Provided information START

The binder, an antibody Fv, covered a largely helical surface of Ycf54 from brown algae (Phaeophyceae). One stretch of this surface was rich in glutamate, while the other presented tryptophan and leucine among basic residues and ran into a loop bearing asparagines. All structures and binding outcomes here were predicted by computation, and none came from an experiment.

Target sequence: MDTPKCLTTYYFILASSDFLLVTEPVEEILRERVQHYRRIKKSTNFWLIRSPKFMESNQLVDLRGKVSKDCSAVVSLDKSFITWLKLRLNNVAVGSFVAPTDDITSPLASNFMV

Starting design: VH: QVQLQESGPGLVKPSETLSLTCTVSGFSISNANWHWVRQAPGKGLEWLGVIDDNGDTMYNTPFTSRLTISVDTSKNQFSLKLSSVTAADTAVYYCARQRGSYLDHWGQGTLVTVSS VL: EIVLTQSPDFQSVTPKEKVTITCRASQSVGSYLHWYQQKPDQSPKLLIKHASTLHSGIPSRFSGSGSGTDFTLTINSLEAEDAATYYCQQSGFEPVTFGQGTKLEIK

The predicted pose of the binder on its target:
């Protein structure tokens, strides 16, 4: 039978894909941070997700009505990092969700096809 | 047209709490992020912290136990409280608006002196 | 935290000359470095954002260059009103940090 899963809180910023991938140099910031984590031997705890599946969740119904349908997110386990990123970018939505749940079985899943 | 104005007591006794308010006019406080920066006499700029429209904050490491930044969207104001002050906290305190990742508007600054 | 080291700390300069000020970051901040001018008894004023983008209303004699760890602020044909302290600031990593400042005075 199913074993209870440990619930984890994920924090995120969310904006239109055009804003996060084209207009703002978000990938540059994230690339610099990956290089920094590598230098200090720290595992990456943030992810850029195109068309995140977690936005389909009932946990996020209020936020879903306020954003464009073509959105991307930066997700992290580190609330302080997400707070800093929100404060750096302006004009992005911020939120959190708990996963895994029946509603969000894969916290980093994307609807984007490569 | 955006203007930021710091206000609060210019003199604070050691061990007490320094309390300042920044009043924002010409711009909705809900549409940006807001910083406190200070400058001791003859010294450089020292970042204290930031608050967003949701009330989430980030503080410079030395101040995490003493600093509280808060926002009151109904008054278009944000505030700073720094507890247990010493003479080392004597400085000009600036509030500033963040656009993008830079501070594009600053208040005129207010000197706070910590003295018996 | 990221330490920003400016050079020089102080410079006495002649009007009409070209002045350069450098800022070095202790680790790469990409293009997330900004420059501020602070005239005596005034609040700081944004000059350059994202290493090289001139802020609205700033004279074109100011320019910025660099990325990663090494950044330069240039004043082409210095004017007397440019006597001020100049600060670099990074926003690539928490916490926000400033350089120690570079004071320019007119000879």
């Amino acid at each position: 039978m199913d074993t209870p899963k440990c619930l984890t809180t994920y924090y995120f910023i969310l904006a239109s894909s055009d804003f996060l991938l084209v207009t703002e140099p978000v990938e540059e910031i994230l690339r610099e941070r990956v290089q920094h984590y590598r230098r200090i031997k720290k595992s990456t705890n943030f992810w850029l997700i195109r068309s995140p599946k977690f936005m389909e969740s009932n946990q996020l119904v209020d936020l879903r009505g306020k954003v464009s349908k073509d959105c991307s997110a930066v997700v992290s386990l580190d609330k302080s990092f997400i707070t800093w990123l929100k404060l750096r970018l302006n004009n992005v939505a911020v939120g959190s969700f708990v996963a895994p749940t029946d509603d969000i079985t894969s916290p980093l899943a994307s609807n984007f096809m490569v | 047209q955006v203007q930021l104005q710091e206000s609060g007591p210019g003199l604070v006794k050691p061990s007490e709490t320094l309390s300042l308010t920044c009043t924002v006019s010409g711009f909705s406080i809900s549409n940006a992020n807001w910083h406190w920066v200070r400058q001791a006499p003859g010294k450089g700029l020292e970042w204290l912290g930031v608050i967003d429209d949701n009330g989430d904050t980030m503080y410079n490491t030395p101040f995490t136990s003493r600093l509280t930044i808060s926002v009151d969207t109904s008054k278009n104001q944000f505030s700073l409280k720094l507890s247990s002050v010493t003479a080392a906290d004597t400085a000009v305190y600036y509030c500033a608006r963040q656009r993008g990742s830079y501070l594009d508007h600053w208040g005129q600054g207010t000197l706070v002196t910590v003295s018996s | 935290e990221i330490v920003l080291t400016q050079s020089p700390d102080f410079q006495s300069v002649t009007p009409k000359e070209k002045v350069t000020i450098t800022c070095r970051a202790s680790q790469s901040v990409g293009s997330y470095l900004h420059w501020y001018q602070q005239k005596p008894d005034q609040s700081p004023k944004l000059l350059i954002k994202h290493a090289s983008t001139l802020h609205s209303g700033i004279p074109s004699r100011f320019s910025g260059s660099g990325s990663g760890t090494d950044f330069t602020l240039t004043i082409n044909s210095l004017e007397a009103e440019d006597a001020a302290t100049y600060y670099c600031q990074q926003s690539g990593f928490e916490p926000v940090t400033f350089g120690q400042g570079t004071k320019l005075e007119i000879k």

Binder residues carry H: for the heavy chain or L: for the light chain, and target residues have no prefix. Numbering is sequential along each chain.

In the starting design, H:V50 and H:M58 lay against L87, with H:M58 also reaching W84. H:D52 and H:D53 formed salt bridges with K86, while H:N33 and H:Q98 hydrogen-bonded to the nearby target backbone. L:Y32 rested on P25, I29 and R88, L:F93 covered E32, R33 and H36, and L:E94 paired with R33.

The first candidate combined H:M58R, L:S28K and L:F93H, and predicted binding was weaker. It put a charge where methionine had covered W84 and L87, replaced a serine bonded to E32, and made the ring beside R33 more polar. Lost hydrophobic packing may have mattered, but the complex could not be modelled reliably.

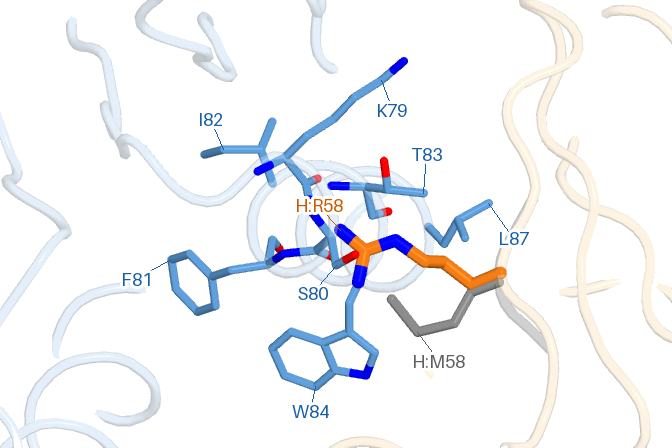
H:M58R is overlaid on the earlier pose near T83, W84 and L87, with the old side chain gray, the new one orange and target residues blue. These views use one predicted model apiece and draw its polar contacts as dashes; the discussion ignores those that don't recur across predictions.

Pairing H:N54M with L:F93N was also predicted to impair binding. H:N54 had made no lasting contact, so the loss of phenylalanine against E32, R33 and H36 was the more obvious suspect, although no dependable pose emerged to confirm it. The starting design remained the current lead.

Provided information END

- _Description of the task_: Gather each line from the entries above that includes the word "covered".

- _Exercise solution_:
The binder, an antibody Fv, covered a largely helical surface of Ycf54 from brown algae (Phaeophyceae). One stretch of this surface was rich in glutamate, while the other presented tryptophan and leucine among basic residues and ran into a loop bearing asparagines. All structures and binding outcomes here were predicted by computation, and none came from an experiment.
In the starting design, H:V50 and H:M58 lay against L87, with H:M58 also reaching W84. H:D52 and H:D53 formed salt bridges with K86, while H:N33 and H:Q98 hydrogen-bonded to the nearby target backbone. L:Y32 rested on P25, I29 and R88, L:F93 covered E32, R33 and H36, and L:E94 paired with R33.
The first candidate combined H:M58R, L:S28K and L:F93H, and predicted binding was weaker. It put a charge where methionine had covered W84 and L87, replaced a serine bonded to E32, and made the ring beside R33 more polar. Lost hydrophobic packing may have mattered, but the complex could not be modelled reliably.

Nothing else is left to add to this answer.